XProf is a profiling and performance analysis tool for machine learning.

Features

  • High quality profile information based on hardware events and counters, and compiler metadata.
  • Low collection overhead, typically <1% on TPUs and <5% on GPUs during the profiling period.
  • Broad suite of tools providing a deep understanding of your workload:
    • Overview Page: See an aggregated top-level view of how your model performed during a profile run, including how well it utilized hardware resources.
    • Trace Viewer: Visualize a detailed timeline of events that occurred, and which part of the system executed them (e.g., CPU, TPU, or GPU).
    • Graph Viewer: Visualize the graph structure of your XLA program. It displays the High Level Operations (HLO) graph.
    • Memory Viewer: Visualize memory usage over the program's lifetime, and dive into the details of the contents of memory at the point of peak memory usage.
    • Memory Profile: Visualize the dynamic memory usage of your accelerators during the execution of your program.
    • HLO Op Profile: understand hardware performance for different categories of High Level Operation (HLO) ops executed by your program.
    • HLO Op Stats: See the performance statistics of High Level Optimizer (HLO) operations executed by your program, and identify the most time-consuming operations within your HLO graph.
    • Framework Op Stats: See the performance statistics of framework-level operations (e.g., JAX, TensorFlow, or PyTorch/XLA) executed on the host and accelerator.
    • Roofline Analysis: See an intuitive visual performance model that shows inherent hardware limitations impacting your program's performance, indicating whether it is memory-bound or compute-bound.
    • Megascale Stats: Analyze inter-slice communication performance of workloads spanning multiple TPU slices that communicate across the Data Center Network (DCN).
    • GPU Kernel Stats: See performance statistics and the originating framework operation for every GPU accelerated kernel in your program.

Getting Started

For installation instructions, see the XProf Quick Start.

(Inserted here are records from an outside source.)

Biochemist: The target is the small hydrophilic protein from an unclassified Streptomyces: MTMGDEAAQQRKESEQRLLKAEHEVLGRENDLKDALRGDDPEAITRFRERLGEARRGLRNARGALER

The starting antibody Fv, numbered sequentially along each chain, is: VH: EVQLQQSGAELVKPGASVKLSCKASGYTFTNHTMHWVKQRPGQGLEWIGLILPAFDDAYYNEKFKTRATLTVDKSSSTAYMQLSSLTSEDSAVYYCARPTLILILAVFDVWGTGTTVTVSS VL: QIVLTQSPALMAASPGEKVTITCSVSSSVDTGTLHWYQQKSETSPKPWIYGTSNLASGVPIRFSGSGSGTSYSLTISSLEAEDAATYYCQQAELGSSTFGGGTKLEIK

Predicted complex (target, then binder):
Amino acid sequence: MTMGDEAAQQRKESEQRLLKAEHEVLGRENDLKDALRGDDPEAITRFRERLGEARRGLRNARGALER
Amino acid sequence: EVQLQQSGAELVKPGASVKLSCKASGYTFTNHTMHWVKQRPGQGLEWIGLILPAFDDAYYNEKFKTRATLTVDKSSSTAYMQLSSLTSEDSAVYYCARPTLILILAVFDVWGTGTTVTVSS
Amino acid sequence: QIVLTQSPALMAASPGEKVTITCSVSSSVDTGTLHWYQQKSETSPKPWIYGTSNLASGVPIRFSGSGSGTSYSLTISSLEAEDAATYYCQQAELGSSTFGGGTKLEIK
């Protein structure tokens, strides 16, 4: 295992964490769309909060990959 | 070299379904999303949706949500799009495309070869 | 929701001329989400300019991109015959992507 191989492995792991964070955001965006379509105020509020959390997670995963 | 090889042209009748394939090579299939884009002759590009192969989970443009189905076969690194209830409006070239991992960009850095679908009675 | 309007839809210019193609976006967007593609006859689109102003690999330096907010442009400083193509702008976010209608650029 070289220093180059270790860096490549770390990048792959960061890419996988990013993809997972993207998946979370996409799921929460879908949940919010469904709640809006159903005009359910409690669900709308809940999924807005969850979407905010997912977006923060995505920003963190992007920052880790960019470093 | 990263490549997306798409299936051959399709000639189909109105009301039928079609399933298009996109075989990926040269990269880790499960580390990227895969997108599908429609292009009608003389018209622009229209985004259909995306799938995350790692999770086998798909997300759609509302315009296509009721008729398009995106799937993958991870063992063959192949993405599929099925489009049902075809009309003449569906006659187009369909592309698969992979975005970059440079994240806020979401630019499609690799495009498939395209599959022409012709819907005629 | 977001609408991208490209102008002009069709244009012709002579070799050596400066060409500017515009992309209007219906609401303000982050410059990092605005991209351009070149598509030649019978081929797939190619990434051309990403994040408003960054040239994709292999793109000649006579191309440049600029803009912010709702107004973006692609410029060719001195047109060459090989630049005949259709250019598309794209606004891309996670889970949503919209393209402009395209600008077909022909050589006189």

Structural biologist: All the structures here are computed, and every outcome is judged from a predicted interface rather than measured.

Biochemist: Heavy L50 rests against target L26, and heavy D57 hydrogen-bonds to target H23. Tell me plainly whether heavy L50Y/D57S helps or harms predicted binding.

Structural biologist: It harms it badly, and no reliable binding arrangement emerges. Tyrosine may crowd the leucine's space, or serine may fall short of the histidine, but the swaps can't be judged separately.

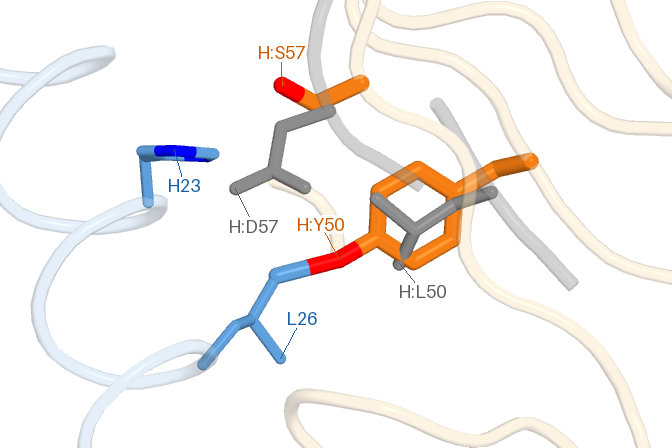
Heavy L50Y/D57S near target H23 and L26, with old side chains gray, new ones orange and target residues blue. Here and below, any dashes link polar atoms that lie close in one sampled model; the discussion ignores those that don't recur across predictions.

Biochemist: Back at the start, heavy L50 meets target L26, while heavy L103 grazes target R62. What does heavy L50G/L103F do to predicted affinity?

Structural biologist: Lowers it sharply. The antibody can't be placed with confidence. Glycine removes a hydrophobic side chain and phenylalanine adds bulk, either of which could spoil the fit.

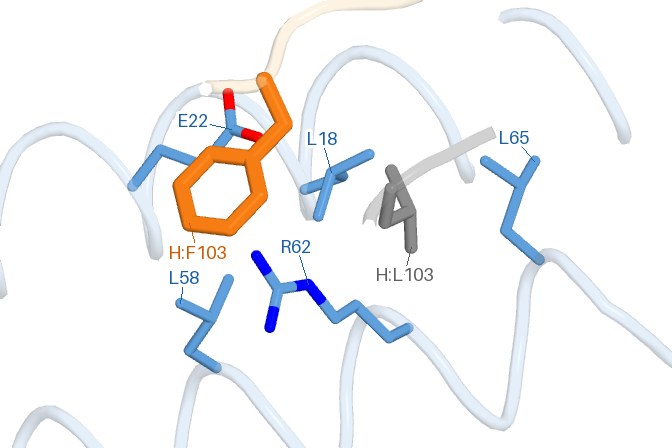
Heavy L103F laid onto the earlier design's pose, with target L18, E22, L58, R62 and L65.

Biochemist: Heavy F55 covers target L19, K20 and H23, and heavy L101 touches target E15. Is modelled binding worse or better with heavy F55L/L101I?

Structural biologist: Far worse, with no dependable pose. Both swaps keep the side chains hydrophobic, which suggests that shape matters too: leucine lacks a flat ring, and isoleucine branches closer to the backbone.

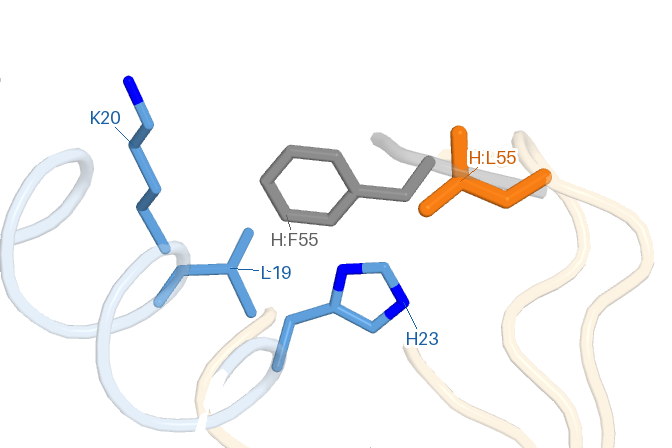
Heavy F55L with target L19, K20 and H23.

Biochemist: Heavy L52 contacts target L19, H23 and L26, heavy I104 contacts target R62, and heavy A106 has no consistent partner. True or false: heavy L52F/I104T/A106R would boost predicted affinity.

If you use Google Cloud to run your workloads, we recommend the xprofiler tool. It provides a streamlined profile collection and viewing experience using VMs running XProf.

To get a quick demo of XProf capabilities, try the demo notebook.

Tensorboard Integration

Historically, the only way to install and use XProf was using Tensorboard. This was called the tensorboard plugin profile; some older documentation might still use this term. This integration is now optional: you can think of Tensorboard as a container for the XProf suite of tools, which can also be installed and used standalone, with identical behavior.